### EXERCISE DIRECTIONS
First find the line with "The target was" in the entries below, then set down exactly every line through the line with "In silico complex, binder", that line included.
===============
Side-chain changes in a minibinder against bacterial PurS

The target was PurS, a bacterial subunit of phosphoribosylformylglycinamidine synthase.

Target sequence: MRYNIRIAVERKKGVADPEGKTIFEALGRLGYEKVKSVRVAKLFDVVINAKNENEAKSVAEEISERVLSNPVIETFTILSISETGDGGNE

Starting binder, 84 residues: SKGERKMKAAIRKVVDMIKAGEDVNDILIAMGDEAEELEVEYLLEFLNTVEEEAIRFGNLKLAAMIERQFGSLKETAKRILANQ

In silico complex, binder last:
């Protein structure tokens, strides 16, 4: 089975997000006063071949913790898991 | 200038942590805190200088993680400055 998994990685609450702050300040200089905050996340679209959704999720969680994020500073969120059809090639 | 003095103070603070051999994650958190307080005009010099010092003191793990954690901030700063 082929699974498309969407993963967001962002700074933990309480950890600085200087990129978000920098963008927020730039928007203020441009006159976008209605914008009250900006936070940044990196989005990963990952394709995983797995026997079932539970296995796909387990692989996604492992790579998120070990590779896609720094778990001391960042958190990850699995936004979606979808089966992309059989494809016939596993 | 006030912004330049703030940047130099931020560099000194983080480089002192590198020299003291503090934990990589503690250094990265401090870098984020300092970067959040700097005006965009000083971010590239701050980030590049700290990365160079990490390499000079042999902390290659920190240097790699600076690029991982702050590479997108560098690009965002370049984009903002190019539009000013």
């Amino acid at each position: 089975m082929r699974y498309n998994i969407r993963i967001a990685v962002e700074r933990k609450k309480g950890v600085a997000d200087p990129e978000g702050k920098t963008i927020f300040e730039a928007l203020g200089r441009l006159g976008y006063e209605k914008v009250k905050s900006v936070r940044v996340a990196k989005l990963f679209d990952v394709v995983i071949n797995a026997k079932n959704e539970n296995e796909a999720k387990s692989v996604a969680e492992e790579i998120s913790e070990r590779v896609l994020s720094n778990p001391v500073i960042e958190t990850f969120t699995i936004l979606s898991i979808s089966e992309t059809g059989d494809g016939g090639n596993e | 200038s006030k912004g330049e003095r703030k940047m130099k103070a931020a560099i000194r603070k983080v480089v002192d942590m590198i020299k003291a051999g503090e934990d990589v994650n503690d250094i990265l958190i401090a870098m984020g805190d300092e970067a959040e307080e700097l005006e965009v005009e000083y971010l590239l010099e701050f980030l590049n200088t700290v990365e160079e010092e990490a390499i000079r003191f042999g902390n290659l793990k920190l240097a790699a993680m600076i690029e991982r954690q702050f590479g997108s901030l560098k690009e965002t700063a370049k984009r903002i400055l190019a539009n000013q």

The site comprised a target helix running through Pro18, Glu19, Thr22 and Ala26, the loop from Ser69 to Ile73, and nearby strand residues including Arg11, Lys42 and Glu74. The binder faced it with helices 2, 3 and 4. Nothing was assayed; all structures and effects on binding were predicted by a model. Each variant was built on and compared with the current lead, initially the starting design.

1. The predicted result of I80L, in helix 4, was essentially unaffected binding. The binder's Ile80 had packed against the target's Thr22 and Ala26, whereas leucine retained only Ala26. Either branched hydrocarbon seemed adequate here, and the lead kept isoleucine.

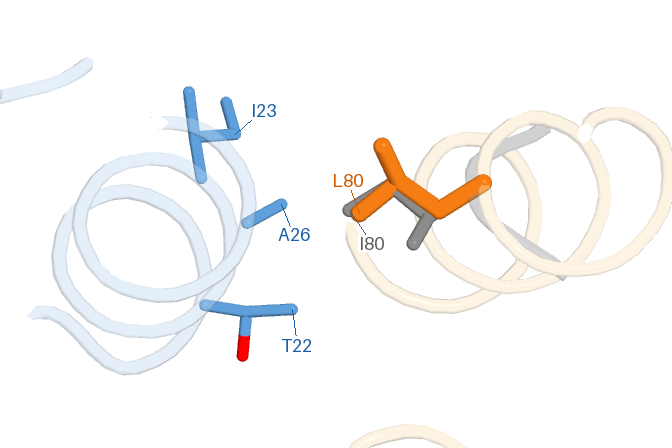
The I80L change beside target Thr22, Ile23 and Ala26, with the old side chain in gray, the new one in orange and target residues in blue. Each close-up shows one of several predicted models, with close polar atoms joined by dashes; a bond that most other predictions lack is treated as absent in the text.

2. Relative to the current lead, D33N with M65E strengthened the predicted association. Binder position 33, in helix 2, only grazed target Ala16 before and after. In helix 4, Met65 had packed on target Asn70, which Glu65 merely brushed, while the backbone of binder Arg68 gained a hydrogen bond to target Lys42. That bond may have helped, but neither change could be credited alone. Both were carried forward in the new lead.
===============
### WORKED SOLUTION
The target was PurS, a bacterial subunit of phosphoribosylformylglycinamidine synthase.

Target sequence: MRYNIRIAVERKKGVADPEGKTIFEALGRLGYEKVKSVRVAKLFDVVINAKNENEAKSVAEEISERVLSNPVIETFTILSISETGDGGNE

Starting binder, 84 residues: SKGERKMKAAIRKVVDMIKAGEDVNDILIAMGDEAEELEVEYLLEFLNTVEEEAIRFGNLKLAAMIERQFGSLKETAKRILANQ

In silico complex, binder last:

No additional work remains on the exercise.